Nova Lei Municipal em São Bernardo
A cidade de São Bernardo implementou novas normas para lidar com a violência contra profissionais da saúde. A Câmara Municipal, no dia 3 de fevereiro de 2026, aprovou a Lei nº 7.551/2026, que visa proteger enfermeiros e médicos em suas funções, introduzindo sanções financeiras severas para agressores.

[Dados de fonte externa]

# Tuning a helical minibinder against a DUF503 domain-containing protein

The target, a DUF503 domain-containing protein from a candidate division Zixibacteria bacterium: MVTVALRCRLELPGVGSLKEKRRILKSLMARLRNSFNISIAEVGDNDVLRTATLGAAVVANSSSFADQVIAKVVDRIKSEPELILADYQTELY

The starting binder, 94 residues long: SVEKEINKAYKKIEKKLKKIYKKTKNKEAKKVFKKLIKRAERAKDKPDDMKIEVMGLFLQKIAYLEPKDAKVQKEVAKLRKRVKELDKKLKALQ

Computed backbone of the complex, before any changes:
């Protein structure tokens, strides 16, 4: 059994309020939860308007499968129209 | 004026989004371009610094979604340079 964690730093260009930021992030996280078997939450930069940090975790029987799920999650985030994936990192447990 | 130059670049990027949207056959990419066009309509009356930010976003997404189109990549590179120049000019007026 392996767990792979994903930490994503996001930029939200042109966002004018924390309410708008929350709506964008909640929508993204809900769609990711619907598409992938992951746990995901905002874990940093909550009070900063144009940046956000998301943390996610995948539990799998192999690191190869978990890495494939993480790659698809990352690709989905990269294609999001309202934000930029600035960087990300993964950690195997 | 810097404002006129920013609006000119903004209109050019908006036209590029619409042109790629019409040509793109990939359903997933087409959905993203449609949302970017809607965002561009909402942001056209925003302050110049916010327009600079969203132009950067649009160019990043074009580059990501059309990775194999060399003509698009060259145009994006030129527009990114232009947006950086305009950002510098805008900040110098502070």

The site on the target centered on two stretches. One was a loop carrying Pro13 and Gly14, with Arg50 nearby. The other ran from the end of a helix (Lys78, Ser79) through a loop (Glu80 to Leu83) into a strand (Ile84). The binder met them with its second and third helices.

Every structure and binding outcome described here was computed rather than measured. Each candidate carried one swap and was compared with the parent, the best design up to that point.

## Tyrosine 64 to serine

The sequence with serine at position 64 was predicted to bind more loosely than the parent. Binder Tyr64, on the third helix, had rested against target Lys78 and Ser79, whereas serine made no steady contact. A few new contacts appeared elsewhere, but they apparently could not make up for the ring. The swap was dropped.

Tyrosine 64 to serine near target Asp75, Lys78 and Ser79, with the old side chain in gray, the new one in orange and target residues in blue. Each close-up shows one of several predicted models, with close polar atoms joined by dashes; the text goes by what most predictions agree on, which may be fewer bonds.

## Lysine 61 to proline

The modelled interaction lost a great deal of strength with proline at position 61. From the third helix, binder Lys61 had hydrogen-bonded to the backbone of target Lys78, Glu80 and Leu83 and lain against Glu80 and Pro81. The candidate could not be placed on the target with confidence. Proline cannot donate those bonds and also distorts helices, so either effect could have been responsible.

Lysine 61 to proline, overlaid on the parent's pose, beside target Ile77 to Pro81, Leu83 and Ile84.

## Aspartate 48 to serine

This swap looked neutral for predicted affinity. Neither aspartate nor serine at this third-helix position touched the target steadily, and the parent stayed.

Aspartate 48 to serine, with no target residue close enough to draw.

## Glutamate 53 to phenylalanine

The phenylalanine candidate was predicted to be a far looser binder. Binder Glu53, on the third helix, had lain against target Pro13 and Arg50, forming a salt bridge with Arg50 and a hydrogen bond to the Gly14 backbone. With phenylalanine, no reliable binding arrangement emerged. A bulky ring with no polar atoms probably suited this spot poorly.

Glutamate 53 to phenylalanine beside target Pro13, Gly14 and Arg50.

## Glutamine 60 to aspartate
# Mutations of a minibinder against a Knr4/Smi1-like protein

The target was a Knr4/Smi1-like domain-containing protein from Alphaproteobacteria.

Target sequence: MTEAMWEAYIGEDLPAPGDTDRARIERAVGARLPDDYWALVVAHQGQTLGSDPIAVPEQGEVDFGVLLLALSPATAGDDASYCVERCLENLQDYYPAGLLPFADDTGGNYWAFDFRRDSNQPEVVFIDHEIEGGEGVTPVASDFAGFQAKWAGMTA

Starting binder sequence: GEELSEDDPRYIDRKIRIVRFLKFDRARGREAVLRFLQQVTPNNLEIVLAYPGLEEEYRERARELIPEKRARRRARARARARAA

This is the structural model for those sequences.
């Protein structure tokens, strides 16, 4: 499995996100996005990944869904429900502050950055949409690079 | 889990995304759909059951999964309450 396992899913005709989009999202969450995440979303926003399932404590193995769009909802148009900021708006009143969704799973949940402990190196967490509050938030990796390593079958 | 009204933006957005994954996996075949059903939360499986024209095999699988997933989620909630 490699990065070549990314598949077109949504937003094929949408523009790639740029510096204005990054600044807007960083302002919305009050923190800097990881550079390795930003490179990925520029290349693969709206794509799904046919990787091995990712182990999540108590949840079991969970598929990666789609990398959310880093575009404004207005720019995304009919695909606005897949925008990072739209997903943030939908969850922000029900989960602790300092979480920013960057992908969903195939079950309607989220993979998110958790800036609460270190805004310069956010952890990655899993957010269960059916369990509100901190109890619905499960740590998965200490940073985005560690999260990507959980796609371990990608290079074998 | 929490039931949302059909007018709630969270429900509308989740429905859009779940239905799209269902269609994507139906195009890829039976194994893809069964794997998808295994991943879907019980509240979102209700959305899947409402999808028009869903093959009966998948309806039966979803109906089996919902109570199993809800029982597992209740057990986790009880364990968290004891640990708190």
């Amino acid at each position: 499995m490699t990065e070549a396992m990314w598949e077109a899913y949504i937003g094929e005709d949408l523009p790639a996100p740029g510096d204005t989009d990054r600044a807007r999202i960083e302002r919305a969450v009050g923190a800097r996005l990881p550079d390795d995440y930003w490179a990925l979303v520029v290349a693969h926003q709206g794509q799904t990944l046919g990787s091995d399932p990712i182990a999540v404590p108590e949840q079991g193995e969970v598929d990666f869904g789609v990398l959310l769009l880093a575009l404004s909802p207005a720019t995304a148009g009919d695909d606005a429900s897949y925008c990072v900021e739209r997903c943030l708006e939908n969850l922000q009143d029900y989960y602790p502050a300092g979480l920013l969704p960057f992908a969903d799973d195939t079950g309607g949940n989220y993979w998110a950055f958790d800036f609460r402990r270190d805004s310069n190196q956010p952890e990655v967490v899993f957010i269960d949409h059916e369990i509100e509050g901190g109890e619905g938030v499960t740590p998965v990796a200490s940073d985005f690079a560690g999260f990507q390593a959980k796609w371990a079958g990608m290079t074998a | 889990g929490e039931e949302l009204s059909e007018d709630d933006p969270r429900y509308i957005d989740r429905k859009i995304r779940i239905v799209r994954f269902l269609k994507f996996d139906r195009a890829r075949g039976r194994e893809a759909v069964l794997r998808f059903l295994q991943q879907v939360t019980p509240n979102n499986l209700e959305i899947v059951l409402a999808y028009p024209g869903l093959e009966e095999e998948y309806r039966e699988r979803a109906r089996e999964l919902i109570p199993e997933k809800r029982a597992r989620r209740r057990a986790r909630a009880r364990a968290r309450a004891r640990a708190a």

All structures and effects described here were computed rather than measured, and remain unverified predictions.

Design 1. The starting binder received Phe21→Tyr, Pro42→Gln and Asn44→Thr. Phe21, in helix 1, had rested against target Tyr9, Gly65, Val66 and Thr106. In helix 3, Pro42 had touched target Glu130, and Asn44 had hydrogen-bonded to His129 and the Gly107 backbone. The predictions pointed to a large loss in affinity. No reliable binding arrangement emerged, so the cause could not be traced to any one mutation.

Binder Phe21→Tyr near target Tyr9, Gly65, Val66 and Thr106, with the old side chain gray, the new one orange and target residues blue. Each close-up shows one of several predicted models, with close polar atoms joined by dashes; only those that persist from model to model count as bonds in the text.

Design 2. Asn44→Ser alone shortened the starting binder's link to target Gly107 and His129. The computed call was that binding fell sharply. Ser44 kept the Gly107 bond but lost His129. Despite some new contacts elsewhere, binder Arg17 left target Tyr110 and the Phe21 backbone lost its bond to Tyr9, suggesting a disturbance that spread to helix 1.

O que Implica a Lei 7.551/2026?
A legislação introduz uma multa inicial de R$ 4.863,00 para os infratores, que pode aumentar para R$ 10.000,00 em casos de reincidência. Essa decisão foi adaptada para responder a uma crescente preocupação com a segurança dos profissionais que atuam em unidades de saúde, especialmente após incidentes de violência em uma Unidade de Pronto Atendimento (UPA).
Detalhes da Multa para Agressores
A primeira infração resulta em uma multa substancial, destacando a seriedade da nova lei. Em situações de reincidência, o valor dobrado representa um forte desincentivo para comportamentos violentos contra trabalhadores da saúde. Essas medidas reflete a urgência da situação em São Bernardo, que enfrenta um aumento nas agressões contra equipe de saúde.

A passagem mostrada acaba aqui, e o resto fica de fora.